In Chapter 4, we focused on lowering the operational costs of PEM membranes by enhancing the permeability of the PEM membrane. A continuous challenge with enhancing the permeability of membranes is the trade-off between the membrane's permeability and selectivity. One method of avoiding this trade-off is by reducing the thickness of the selective layer. However, PEM membranes have a limit to this reduction, as they first have to fill the pores of their support membrane before they can form a defect-free selective layer. To overcome this limitation, we propose the use of nanoparticles as sacrificial pore fillers. Therefore, we coated silica (SiO₂) nanoparticles in the initial bilayer of a polydiallyldimethylammonium chloride/poly(sodium styrene sulfonate) (PDADMAC/PSS) PEM to fill the pores of the support membrane. This makes sure that subsequent PDADMAC/PSS bilayers are uniformly deposited on the membrane surface without entering the pores. Subsequently, we dissolved the SiO₂ nanoparticles in a sodium hydroxide solution to open the space inside the pores. The results showed that nanoparticles small enough to fit into the pores of the support membrane were successfully able to act as sacrificial pore fillers and enhance the permeability up to 2x, while the 90% molecular weight cut-off (MWCO) even slightly improved. Membranes showed a slight change in ion retentions as the negatively charged membranes lost some of their overall charge due to the dissolution of the negatively charged SiO₂ nanoparticles. However, the changes in separation properties were very small, and Donnan exclusion remained the dominant separation mechanism. These results show that nanoparticles can act as sacrificial pore fillers, enabling PEM membranes to achieve superior performance compared to commercial nanofiltration membranes by reducing their energy requirements in separation processes.

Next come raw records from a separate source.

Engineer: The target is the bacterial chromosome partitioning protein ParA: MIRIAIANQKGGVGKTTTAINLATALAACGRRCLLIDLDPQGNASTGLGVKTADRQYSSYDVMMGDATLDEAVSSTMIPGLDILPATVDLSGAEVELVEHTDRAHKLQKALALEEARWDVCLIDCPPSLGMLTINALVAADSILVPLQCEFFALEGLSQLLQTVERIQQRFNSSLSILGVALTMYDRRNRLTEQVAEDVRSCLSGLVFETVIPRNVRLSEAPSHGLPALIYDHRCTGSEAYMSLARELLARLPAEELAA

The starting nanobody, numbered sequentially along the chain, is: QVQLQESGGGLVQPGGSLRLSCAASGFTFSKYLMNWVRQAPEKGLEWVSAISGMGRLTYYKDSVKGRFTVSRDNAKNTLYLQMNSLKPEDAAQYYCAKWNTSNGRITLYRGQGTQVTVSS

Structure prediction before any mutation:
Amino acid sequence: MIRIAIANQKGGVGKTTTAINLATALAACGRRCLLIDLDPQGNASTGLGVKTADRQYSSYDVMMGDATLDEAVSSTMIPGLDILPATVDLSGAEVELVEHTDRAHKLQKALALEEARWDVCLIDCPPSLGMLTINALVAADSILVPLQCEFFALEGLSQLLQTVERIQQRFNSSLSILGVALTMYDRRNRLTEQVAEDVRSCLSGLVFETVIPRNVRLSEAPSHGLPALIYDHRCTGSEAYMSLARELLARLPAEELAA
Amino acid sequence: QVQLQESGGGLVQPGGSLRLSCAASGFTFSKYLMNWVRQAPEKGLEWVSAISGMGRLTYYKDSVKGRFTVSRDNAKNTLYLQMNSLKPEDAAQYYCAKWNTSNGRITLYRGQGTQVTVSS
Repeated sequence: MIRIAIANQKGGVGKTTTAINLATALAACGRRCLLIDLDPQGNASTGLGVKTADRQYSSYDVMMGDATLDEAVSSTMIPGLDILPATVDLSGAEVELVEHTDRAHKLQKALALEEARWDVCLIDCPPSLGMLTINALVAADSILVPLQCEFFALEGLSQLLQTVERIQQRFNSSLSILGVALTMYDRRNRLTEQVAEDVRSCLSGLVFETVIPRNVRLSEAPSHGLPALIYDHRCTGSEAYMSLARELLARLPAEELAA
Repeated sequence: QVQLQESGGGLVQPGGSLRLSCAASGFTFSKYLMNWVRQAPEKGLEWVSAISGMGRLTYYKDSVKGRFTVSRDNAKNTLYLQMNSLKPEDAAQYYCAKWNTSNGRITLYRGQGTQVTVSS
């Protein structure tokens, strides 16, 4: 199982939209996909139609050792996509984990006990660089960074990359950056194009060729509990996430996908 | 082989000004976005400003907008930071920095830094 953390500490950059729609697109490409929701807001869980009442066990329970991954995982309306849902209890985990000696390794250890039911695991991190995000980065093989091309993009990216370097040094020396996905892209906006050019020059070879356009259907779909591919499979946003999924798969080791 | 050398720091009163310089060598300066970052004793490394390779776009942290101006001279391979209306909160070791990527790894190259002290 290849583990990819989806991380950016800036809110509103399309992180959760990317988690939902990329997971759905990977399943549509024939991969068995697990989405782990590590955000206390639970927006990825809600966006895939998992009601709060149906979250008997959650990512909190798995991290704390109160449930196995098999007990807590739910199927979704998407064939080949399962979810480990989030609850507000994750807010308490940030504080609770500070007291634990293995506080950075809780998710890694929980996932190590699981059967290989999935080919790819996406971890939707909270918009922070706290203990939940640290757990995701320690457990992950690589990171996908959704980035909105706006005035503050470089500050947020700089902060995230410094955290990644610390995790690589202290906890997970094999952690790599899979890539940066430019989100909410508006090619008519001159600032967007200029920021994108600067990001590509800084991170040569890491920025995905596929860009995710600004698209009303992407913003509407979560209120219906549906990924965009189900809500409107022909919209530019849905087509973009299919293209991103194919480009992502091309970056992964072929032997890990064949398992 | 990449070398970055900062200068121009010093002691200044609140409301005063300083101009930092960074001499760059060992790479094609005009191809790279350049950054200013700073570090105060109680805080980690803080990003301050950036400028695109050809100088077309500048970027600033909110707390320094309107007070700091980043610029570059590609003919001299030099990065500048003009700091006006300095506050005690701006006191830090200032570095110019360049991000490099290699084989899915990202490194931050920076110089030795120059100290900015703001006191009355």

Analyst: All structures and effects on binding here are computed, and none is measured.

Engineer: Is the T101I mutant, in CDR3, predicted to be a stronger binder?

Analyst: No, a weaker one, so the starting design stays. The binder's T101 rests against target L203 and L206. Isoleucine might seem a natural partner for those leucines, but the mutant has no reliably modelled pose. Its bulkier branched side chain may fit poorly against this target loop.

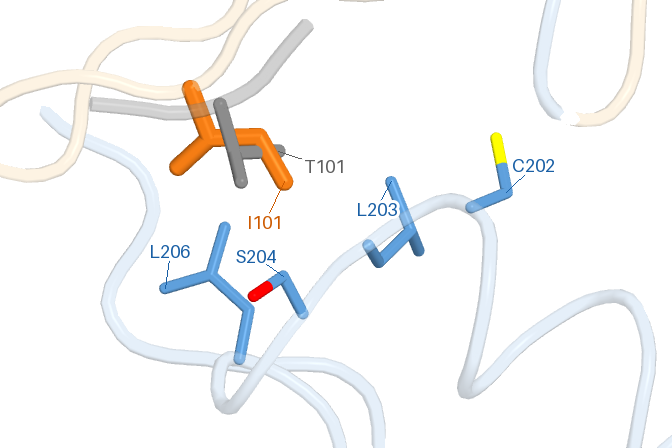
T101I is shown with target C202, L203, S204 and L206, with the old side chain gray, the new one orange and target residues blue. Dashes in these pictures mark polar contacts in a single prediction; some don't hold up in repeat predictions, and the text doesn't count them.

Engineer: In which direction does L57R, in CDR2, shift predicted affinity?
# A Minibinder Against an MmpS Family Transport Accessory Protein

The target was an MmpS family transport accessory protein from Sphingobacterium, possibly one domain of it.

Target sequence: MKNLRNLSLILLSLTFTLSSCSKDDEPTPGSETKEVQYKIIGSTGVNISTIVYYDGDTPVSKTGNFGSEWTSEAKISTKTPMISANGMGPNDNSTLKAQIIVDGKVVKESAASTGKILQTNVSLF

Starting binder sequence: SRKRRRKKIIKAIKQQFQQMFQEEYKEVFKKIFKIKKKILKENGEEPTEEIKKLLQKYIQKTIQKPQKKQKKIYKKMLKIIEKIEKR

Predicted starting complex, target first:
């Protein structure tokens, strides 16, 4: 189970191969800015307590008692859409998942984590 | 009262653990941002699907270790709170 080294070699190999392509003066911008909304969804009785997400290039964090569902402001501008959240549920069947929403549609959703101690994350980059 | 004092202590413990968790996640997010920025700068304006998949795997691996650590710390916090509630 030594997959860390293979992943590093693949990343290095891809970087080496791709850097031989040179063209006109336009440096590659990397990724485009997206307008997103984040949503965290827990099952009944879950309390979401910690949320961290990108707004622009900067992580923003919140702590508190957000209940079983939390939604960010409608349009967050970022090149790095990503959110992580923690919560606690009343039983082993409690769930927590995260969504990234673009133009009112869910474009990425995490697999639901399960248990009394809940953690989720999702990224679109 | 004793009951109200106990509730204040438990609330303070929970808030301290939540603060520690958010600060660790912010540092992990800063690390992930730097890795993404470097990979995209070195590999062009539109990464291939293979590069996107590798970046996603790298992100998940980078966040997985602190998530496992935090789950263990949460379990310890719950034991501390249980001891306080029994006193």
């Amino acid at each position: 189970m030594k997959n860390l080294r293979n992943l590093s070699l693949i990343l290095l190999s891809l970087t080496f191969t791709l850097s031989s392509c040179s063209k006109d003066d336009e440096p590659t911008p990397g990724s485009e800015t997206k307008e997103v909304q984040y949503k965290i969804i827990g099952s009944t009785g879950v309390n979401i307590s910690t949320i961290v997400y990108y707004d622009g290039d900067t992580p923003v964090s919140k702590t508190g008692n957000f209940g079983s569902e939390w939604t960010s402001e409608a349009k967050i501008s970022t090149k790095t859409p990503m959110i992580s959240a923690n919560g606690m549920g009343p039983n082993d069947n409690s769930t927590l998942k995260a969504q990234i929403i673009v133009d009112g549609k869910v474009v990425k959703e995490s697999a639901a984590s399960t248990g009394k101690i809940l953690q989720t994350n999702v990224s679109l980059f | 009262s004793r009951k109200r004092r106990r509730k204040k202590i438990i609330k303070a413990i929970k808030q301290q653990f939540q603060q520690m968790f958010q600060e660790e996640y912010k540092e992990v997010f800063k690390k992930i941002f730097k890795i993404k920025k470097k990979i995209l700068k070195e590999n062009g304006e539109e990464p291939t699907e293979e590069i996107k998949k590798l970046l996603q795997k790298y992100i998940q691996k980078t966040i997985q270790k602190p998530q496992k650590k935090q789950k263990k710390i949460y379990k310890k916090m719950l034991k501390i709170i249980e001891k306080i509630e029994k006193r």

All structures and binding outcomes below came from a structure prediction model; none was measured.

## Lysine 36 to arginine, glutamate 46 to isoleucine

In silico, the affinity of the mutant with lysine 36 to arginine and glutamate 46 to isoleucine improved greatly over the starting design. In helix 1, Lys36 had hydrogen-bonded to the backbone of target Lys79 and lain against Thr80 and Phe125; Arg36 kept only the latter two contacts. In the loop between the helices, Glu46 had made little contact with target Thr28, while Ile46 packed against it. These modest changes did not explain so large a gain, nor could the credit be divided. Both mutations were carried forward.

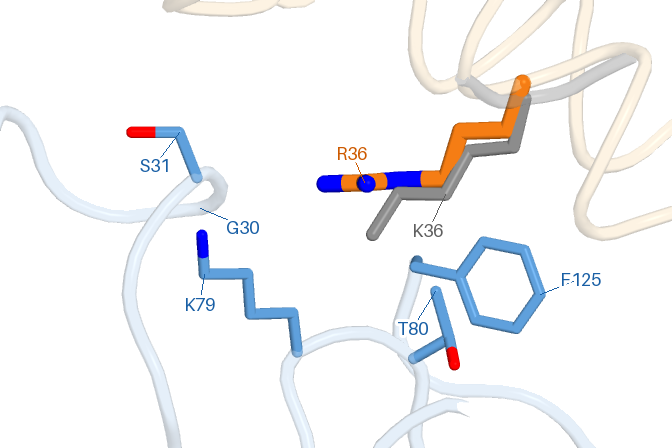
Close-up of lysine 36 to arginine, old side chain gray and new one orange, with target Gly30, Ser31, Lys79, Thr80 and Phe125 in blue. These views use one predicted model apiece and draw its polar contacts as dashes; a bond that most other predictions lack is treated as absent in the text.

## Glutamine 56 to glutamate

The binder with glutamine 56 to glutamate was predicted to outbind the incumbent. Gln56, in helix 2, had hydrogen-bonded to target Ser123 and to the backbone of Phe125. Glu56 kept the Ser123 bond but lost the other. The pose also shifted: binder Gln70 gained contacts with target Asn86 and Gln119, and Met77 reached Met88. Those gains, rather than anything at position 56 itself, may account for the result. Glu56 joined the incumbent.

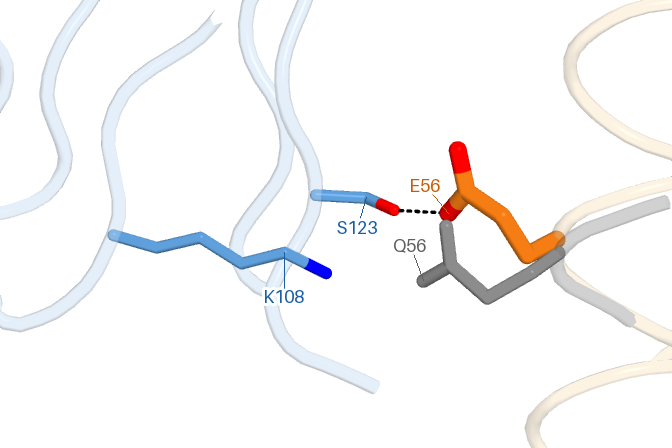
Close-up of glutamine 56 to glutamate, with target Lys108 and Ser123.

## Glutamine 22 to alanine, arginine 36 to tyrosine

While Chapters 2, 3, and 4 focused more on the affordability and energy use aspect of PEM membranes, Chapter 5 of this thesis looks more into the sustainability of PEM membranes. A problem regarding this aspect is that they are made of nonrenewable and nonbiodegradable fossil resources. Therefore, to improve the sustainability of PEM membranes, we investigated lignin as a renewable and biodegradable alternative for the fabrication of the selective layer. We used lignosulfonate as a polyanion in combination with modified Kraft lignin as a polycation in a layer-by-layer self-assembly process to coat HF support membranes to obtain so-called all-lignin PEM membranes. The PEM membranes showed loose nanofiltration properties (MWCO > 1 kDa, magnesium sulfate retention 20%) that could easily be fine-tuned by changing the ionic strength of the coating solutions. Furthermore, the lignin PEM membranes exhibited excellent stability in saline solutions of up to 5 M sodium chloride and were stable in a pH range from 1 to 11. Additionally, the lignin retained its biodegradable properties in the presence of laccase enzymes after forming a PEM membrane. Our results indicate that lignins are a suitable candidate for replacing fossil-based polyelectrolytes for the fabrication of chemically stable, renewable, and biodegradable PEM membranes.

In Chapter 6 of this thesis, a summary of the key insights that were obtained in this work is provided, together with an outlook for future research.